See: Password-stealing spyware targets Android users in the UK (Tech Republic)

This may wag some developers and companies, but the safety of the end user should come first. Period. And although it is great to have options, in this case end users should have only one choice: one that gives them even the slightest guarantee of security. If the safety of end-users and consumers doesn’t come first, you’re going about business to business wrong.

warning for warning

Here’s the thing: There will always be a certain user type who installs alternative ROMs on their Android devices. It should always be a possibility for those who choose. And Google should respect that community going forward. Even though the Android Play bundle will be the default format going forward, the company should allow APKs for alternate ROMs. So, here’s how I see it playing out in the future (not immediately):

  • For official Android builds—Android Play Bundle will be the only supported format, which can only be found in the Google Play Store.
  • For Unofficial ROMs—Both APK and Android Play Bundle are supported.

The above two will work:

  • Better protect consumers.
  • Calm down those who want to use unofficial roms.

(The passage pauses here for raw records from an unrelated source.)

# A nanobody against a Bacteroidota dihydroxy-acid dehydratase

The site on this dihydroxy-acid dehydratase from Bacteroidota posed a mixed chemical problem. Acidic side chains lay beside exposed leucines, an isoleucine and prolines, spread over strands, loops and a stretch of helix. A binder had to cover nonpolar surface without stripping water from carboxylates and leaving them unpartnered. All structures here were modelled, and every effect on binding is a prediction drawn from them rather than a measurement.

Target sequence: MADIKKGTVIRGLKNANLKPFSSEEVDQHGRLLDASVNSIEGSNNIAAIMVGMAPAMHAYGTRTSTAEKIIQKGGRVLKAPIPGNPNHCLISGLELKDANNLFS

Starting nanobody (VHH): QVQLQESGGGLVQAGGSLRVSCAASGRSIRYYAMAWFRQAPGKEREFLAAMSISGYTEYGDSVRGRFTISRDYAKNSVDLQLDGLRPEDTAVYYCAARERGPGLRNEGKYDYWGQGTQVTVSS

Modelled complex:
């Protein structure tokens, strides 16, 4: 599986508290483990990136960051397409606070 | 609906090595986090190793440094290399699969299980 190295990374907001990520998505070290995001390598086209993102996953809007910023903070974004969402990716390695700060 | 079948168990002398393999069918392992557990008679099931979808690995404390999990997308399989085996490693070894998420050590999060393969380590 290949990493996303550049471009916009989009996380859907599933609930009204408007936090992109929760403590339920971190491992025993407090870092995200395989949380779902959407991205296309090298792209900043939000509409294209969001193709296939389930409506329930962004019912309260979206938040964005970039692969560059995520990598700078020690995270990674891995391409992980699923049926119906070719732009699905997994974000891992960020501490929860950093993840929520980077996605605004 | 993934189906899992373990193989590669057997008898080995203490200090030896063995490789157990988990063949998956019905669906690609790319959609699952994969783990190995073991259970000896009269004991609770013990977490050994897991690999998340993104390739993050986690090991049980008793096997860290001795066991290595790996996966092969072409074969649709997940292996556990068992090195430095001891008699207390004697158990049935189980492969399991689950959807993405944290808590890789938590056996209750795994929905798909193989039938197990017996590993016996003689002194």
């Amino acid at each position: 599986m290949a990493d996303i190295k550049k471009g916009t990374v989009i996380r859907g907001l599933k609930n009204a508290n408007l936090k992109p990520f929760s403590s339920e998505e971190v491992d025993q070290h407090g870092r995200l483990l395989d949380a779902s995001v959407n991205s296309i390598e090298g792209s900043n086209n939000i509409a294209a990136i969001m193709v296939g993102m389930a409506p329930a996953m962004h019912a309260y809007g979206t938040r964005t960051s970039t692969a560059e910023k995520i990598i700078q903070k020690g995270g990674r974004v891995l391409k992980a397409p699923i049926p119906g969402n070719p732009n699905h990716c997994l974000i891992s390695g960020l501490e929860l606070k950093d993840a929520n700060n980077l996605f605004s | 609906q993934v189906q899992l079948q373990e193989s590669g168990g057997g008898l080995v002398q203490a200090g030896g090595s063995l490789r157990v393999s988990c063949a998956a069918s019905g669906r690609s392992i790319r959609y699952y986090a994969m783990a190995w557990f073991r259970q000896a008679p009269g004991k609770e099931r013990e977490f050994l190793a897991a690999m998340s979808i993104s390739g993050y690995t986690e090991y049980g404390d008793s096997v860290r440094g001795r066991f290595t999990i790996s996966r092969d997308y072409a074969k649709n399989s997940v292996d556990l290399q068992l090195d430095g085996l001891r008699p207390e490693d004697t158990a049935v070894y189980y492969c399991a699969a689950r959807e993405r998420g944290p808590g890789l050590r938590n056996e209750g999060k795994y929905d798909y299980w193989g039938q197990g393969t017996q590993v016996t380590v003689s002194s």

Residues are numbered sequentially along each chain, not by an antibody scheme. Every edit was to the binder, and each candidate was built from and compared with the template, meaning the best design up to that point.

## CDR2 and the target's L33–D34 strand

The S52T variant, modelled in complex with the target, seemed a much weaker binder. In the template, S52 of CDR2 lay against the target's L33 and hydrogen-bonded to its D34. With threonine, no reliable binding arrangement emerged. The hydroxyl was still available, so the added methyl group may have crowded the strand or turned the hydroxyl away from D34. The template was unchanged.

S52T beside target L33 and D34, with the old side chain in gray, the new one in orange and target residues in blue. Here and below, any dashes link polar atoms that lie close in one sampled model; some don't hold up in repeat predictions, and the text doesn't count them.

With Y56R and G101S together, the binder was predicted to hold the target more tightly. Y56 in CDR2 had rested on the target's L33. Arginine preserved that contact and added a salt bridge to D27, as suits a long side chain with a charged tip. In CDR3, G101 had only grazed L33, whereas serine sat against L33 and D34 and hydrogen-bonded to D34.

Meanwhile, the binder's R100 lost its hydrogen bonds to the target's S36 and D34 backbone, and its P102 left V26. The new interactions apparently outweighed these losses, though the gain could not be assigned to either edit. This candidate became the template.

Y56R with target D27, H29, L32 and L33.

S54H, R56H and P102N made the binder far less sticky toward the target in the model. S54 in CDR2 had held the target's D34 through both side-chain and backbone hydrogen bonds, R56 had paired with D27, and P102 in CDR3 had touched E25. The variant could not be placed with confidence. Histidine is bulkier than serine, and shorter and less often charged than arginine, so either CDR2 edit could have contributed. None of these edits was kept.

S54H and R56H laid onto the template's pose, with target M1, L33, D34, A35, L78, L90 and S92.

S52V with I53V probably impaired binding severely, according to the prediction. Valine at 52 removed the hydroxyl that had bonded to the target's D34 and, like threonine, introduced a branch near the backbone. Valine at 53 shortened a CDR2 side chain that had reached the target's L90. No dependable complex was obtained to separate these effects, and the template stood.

I think this is the best alternative to google. Anyone who has bothered to look at the security crystal balls knows that the situation is about to get worse. Unless Google does something now, Android could become a real playground for hackers and thieves. If Google plays its cards correctly, this migration to the Android Play bundle could go a long way to cap it off.

But again, this is only conjecture on my part. Google may have other reasons for moving away from APKs (such as the speed and size of the installation or preventing Windows 11 from integrating with the Google Play Store). Only time will tell, but I expect it to be on the side of more security for consumers.